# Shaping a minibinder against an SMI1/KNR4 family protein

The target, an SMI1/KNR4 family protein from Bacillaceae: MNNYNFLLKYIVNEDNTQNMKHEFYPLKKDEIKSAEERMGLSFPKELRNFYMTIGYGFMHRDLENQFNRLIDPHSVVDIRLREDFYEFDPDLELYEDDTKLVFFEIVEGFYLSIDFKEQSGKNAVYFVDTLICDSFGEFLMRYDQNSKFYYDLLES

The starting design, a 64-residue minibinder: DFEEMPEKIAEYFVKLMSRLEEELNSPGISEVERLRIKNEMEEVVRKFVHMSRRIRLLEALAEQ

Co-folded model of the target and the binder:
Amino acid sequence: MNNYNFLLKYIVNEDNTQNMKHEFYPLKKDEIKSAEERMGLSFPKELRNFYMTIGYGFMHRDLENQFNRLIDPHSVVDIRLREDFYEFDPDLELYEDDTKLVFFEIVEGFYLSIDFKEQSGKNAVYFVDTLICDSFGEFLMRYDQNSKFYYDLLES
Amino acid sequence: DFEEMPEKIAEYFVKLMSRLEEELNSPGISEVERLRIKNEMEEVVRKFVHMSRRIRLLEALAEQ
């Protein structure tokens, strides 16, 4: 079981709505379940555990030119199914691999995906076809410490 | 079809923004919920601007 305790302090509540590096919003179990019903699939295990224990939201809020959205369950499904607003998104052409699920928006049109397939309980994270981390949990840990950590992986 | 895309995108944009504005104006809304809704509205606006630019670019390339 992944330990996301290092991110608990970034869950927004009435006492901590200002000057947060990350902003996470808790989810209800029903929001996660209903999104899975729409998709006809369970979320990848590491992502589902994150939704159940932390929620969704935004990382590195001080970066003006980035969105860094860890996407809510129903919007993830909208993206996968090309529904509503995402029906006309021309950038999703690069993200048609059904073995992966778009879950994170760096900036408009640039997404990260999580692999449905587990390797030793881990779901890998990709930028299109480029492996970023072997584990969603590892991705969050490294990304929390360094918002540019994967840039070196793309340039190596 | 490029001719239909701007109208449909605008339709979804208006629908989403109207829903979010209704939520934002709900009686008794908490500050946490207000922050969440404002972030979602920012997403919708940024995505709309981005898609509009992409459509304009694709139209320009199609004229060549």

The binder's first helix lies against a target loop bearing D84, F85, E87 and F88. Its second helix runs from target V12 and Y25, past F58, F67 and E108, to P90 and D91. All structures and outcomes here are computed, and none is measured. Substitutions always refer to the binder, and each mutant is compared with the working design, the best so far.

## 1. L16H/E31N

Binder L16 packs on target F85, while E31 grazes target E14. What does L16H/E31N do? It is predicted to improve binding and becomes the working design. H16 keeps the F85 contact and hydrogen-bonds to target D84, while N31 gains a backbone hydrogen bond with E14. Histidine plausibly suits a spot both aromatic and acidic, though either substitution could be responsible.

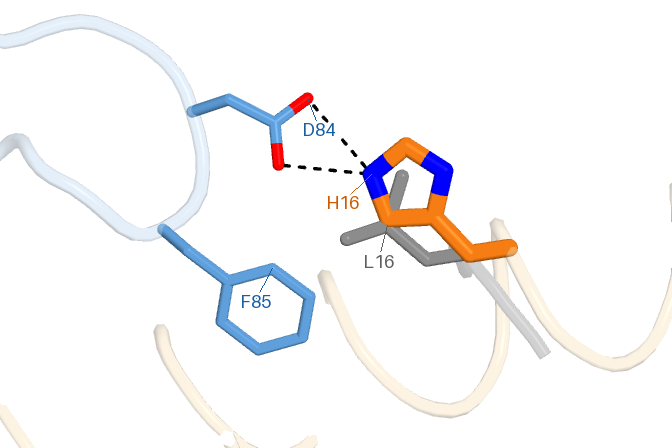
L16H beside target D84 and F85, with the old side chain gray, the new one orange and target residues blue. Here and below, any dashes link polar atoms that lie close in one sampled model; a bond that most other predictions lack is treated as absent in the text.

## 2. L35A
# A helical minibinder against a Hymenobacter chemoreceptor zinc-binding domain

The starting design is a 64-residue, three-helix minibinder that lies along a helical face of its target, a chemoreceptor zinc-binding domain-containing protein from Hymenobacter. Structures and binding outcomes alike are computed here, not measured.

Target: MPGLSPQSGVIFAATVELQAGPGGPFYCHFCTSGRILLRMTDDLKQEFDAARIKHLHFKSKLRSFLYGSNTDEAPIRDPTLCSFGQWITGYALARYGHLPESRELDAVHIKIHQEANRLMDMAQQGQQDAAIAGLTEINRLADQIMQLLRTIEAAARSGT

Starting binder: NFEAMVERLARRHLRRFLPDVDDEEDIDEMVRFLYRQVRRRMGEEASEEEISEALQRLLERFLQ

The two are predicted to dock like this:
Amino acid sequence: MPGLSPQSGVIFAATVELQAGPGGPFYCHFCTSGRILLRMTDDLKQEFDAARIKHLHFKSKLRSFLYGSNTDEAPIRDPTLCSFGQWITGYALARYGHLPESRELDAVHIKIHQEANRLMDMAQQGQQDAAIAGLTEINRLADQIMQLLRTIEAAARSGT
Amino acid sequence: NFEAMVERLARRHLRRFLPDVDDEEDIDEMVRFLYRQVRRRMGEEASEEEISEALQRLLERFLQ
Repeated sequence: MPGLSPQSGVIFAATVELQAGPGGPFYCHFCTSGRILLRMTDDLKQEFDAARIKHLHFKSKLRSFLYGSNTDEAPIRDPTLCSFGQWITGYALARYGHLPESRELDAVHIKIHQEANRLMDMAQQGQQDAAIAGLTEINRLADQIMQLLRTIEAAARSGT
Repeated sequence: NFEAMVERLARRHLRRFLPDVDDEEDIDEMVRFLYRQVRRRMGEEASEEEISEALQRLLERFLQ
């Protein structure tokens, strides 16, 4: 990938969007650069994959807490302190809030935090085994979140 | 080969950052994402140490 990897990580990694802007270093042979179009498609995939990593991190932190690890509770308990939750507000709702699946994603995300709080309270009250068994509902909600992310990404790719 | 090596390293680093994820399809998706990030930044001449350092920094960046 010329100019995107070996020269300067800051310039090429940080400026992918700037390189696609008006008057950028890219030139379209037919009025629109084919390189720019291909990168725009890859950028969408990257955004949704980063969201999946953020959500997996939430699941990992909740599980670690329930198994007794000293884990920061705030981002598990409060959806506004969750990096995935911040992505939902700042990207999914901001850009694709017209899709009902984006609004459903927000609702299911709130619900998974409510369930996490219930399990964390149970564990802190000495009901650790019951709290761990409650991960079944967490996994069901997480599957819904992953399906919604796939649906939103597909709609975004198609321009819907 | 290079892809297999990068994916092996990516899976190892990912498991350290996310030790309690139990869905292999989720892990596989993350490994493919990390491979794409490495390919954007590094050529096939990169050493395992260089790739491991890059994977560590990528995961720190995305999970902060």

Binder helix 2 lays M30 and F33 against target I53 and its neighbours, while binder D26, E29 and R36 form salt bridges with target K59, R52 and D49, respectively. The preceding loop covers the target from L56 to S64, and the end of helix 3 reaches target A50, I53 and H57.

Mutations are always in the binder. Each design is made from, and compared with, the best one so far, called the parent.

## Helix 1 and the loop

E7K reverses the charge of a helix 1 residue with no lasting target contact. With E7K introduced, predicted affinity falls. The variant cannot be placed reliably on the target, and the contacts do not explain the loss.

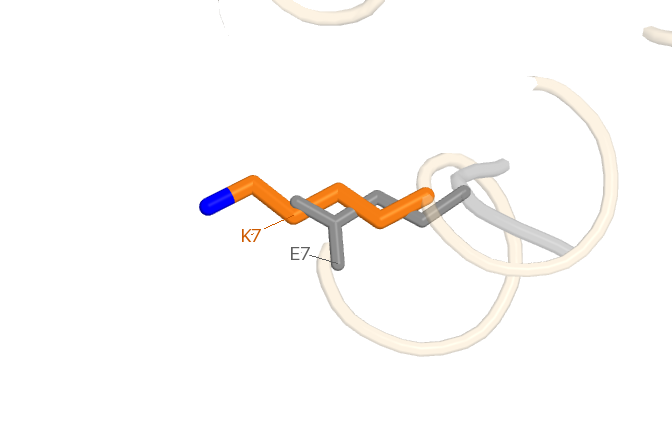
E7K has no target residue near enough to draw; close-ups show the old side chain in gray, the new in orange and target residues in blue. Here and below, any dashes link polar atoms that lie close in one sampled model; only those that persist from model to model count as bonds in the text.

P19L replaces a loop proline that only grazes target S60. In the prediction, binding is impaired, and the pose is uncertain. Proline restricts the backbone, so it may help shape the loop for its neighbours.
______
Required action: Repeat the material exactly. Skip the images.

Worked solution:
# Shaping a minibinder against an SMI1/KNR4 family protein

The target, an SMI1/KNR4 family protein from Bacillaceae: MNNYNFLLKYIVNEDNTQNMKHEFYPLKKDEIKSAEERMGLSFPKELRNFYMTIGYGFMHRDLENQFNRLIDPHSVVDIRLREDFYEFDPDLELYEDDTKLVFFEIVEGFYLSIDFKEQSGKNAVYFVDTLICDSFGEFLMRYDQNSKFYYDLLES

The starting design, a 64-residue minibinder: DFEEMPEKIAEYFVKLMSRLEEELNSPGISEVERLRIKNEMEEVVRKFVHMSRRIRLLEALAEQ

Co-folded model of the target and the binder:
Amino acid sequence: MNNYNFLLKYIVNEDNTQNMKHEFYPLKKDEIKSAEERMGLSFPKELRNFYMTIGYGFMHRDLENQFNRLIDPHSVVDIRLREDFYEFDPDLELYEDDTKLVFFEIVEGFYLSIDFKEQSGKNAVYFVDTLICDSFGEFLMRYDQNSKFYYDLLES
Amino acid sequence: DFEEMPEKIAEYFVKLMSRLEEELNSPGISEVERLRIKNEMEEVVRKFVHMSRRIRLLEALAEQ
């Protein structure tokens, strides 16, 4: 079981709505379940555990030119199914691999995906076809410490 | 079809923004919920601007 305790302090509540590096919003179990019903699939295990224990939201809020959205369950499904607003998104052409699920928006049109397939309980994270981390949990840990950590992986 | 895309995108944009504005104006809304809704509205606006630019670019390339 992944330990996301290092991110608990970034869950927004009435006492901590200002000057947060990350902003996470808790989810209800029903929001996660209903999104899975729409998709006809369970979320990848590491992502589902994150939704159940932390929620969704935004990382590195001080970066003006980035969105860094860890996407809510129903919007993830909208993206996968090309529904509503995402029906006309021309950038999703690069993200048609059904073995992966778009879950994170760096900036408009640039997404990260999580692999449905587990390797030793881990779901890998990709930028299109480029492996970023072997584990969603590892991705969050490294990304929390360094918002540019994967840039070196793309340039190596 | 490029001719239909701007109208449909605008339709979804208006629908989403109207829903979010209704939520934002709900009686008794908490500050946490207000922050969440404002972030979602920012997403919708940024995505709309981005898609509009992409459509304009694709139209320009199609004229060549």

The binder's first helix lies against a target loop bearing D84, F85, E87 and F88. Its second helix runs from target V12 and Y25, past F58, F67 and E108, to P90 and D91. All structures and outcomes here are computed, and none is measured. Substitutions always refer to the binder, and each mutant is compared with the working design, the best so far.

## 1. L16H/E31N

Binder L16 packs on target F85, while E31 grazes target E14. What does L16H/E31N do? It is predicted to improve binding and becomes the working design. H16 keeps the F85 contact and hydrogen-bonds to target D84, while N31 gains a backbone hydrogen bond with E14. Histidine plausibly suits a spot both aromatic and acidic, though either substitution could be responsible.

L16H beside target D84 and F85, with the old side chain gray, the new one orange and target residues blue. Here and below, any dashes link polar atoms that lie close in one sampled model; a bond that most other predictions lack is treated as absent in the text.

## 2. L35A
# A helical minibinder against a Hymenobacter chemoreceptor zinc-binding domain

The starting design is a 64-residue, three-helix minibinder that lies along a helical face of its target, a chemoreceptor zinc-binding domain-containing protein from Hymenobacter. Structures and binding outcomes alike are computed here, not measured.

Target: MPGLSPQSGVIFAATVELQAGPGGPFYCHFCTSGRILLRMTDDLKQEFDAARIKHLHFKSKLRSFLYGSNTDEAPIRDPTLCSFGQWITGYALARYGHLPESRELDAVHIKIHQEANRLMDMAQQGQQDAAIAGLTEINRLADQIMQLLRTIEAAARSGT

Starting binder: NFEAMVERLARRHLRRFLPDVDDEEDIDEMVRFLYRQVRRRMGEEASEEEISEALQRLLERFLQ

The two are predicted to dock like this:
Amino acid sequence: MPGLSPQSGVIFAATVELQAGPGGPFYCHFCTSGRILLRMTDDLKQEFDAARIKHLHFKSKLRSFLYGSNTDEAPIRDPTLCSFGQWITGYALARYGHLPESRELDAVHIKIHQEANRLMDMAQQGQQDAAIAGLTEINRLADQIMQLLRTIEAAARSGT
Amino acid sequence: NFEAMVERLARRHLRRFLPDVDDEEDIDEMVRFLYRQVRRRMGEEASEEEISEALQRLLERFLQ
Repeated sequence: MPGLSPQSGVIFAATVELQAGPGGPFYCHFCTSGRILLRMTDDLKQEFDAARIKHLHFKSKLRSFLYGSNTDEAPIRDPTLCSFGQWITGYALARYGHLPESRELDAVHIKIHQEANRLMDMAQQGQQDAAIAGLTEINRLADQIMQLLRTIEAAARSGT
Repeated sequence: NFEAMVERLARRHLRRFLPDVDDEEDIDEMVRFLYRQVRRRMGEEASEEEISEALQRLLERFLQ
């Protein structure tokens, strides 16, 4: 990938969007650069994959807490302190809030935090085994979140 | 080969950052994402140490 990897990580990694802007270093042979179009498609995939990593991190932190690890509770308990939750507000709702699946994603995300709080309270009250068994509902909600992310990404790719 | 090596390293680093994820399809998706990030930044001449350092920094960046 010329100019995107070996020269300067800051310039090429940080400026992918700037390189696609008006008057950028890219030139379209037919009025629109084919390189720019291909990168725009890859950028969408990257955004949704980063969201999946953020959500997996939430699941990992909740599980670690329930198994007794000293884990920061705030981002598990409060959806506004969750990096995935911040992505939902700042990207999914901001850009694709017209899709009902984006609004459903927000609702299911709130619900998974409510369930996490219930399990964390149970564990802190000495009901650790019951709290761990409650991960079944967490996994069901997480599957819904992953399906919604796939649906939103597909709609975004198609321009819907 | 290079892809297999990068994916092996990516899976190892990912498991350290996310030790309690139990869905292999989720892990596989993350490994493919990390491979794409490495390919954007590094050529096939990169050493395992260089790739491991890059994977560590990528995961720190995305999970902060």

Binder helix 2 lays M30 and F33 against target I53 and its neighbours, while binder D26, E29 and R36 form salt bridges with target K59, R52 and D49, respectively. The preceding loop covers the target from L56 to S64, and the end of helix 3 reaches target A50, I53 and H57.

Mutations are always in the binder. Each design is made from, and compared with, the best one so far, called the parent.

## Helix 1 and the loop

E7K reverses the charge of a helix 1 residue with no lasting target contact. With E7K introduced, predicted affinity falls. The variant cannot be placed reliably on the target, and the contacts do not explain the loss.

E7K has no target residue near enough to draw; close-ups show the old side chain in gray, the new in orange and target residues in blue. Here and below, any dashes link polar atoms that lie close in one sampled model; only those that persist from model to model count as bonds in the text.

P19L replaces a loop proline that only grazes target S60. In the prediction, binding is impaired, and the pose is uncertain. Proline restricts the backbone, so it may help shape the loop for its neighbours.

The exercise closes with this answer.